A large number of pilgrims arrive here throughout the year. Large congregation of people takes place here during the full Moon and New Moon nights. Owing to the religious importance of the place, it is also popular among the disciples for marriage and ritual of Mundan or shaving the head. Vehicle owners come here to get blessings for their new vehicles as they believe that the first worship of vehicles here multiplies the life of vehicles and brings luck to the owners. Tantriks look upon this place for Tantric accomplishment.

Rajrappa also is a pilgrim centre for the Santals and other tribals who come for immersion of the ashes of their loved ones in the Damodar. They come mostly during the month of December, in groups known as yatri. As per their mythology it is their final resting place. In their folk songs Rajrappa is referred to as "Thel Kopi Ghat" (Water Ghat) and they use oil after bathing. They come in significant numbers from the southern parts of Jharkhand state such as East and West Singhbhum and Saraikela districts. Maa Chinmastika devi is also known as Manokamna devi due to the belief that it fulfils the wishes of the devotees. Devotees tie a red thread around a rock in the temple for the fulfillment of their wishes.

In the month of January a special fair is held here on the festival of Makar Sankranti and attended by lakhs of people. A fair is also organized during the festival of Vijaydashmi, Vijayadashami and attended by large number of people. Visitors can take a holy bath in the river.

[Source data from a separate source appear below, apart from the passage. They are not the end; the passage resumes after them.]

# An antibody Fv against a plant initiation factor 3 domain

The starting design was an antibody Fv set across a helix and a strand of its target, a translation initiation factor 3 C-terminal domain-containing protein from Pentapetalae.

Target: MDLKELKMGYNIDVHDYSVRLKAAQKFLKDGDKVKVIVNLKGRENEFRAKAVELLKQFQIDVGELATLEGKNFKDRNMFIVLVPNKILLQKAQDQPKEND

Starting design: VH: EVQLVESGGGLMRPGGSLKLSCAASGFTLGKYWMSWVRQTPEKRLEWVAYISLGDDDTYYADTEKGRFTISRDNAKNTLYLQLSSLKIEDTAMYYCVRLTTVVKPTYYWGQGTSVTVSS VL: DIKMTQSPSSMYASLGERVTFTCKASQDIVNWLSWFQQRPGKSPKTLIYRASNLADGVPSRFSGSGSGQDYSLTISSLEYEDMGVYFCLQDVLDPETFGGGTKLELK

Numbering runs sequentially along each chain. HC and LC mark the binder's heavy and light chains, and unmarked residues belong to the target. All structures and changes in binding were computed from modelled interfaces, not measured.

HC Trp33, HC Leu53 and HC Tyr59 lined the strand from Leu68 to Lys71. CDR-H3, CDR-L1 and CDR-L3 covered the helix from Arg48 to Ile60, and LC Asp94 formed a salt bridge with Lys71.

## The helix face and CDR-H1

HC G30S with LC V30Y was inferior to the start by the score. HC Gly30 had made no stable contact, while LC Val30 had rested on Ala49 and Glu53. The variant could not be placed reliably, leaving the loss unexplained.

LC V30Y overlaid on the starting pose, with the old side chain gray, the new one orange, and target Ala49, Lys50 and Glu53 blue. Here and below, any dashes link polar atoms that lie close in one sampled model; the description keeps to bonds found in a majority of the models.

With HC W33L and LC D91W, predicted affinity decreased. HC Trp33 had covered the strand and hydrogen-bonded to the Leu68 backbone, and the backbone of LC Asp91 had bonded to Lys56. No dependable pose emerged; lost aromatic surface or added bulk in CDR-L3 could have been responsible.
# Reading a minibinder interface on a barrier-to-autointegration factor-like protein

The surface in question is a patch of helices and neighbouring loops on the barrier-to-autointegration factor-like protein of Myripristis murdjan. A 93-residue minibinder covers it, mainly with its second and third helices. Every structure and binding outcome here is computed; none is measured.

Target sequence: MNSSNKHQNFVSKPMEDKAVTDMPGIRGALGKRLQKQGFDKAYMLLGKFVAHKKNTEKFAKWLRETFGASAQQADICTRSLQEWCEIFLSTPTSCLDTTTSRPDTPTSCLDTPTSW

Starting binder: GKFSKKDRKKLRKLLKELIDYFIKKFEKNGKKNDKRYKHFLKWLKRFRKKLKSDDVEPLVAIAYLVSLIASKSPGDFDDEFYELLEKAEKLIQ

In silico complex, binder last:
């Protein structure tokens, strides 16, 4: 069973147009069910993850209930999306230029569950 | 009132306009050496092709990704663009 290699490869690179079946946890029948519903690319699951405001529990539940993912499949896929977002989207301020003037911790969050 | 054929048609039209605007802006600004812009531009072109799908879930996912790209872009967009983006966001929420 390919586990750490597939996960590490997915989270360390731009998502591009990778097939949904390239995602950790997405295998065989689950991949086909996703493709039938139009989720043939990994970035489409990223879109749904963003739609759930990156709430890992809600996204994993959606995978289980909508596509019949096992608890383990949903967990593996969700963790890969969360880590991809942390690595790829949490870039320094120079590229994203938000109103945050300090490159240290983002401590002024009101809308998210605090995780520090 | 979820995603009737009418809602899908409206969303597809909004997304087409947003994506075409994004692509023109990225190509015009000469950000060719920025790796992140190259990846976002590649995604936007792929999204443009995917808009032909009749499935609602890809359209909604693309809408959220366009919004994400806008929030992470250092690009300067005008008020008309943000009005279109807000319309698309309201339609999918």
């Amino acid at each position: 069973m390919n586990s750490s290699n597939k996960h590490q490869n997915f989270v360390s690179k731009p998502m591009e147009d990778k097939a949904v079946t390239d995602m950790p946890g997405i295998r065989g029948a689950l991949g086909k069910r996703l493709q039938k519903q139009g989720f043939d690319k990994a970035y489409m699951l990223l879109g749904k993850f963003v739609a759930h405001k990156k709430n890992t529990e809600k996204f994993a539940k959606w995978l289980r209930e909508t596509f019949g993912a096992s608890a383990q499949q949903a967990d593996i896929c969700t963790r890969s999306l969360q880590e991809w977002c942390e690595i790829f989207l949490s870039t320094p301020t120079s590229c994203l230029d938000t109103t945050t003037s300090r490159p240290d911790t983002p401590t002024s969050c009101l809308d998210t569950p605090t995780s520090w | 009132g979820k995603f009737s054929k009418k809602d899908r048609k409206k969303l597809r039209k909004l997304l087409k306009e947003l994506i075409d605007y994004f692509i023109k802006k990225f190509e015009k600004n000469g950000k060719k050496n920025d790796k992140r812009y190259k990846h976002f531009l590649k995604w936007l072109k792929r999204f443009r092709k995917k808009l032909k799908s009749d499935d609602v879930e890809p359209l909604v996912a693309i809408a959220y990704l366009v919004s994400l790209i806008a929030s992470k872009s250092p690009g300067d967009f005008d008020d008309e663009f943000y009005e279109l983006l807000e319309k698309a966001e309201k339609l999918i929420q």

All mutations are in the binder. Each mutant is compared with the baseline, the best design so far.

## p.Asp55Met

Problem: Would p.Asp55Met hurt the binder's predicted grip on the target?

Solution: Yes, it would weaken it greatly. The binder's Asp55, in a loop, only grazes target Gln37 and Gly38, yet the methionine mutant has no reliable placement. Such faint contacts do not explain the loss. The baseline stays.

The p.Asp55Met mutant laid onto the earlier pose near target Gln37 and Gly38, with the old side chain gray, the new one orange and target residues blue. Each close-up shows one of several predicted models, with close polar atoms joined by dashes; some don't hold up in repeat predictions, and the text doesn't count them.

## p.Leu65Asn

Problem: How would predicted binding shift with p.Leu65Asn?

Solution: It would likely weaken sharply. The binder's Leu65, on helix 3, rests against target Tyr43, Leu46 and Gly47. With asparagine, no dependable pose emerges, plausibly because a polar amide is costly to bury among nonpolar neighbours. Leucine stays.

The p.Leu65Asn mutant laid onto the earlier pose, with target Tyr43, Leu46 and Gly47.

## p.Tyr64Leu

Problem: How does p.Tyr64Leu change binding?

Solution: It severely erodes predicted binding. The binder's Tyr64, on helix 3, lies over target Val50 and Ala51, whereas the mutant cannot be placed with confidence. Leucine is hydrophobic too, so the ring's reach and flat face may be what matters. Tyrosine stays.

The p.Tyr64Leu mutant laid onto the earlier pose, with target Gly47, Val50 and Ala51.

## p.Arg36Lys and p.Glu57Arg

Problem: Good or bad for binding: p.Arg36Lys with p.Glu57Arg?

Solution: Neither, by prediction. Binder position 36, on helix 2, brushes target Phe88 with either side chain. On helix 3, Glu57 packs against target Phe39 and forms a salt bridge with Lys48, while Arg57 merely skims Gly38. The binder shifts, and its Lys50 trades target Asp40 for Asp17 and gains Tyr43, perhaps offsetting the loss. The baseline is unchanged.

Besides religious importance, the place is also a picnic spot owing to its natural environment. The hilly landscape covered with lush forest and rivers are some of its features. The hot water spring located here increases the popularity of the region. The Bhera River joins the Damodar River from a height of 20 feet creating a waterfall. The location has boating facilities and visitors can take boat rides in the locality having various rock formations along the river bank. The place also attracts many foreign tourists due to its natural and religious importance.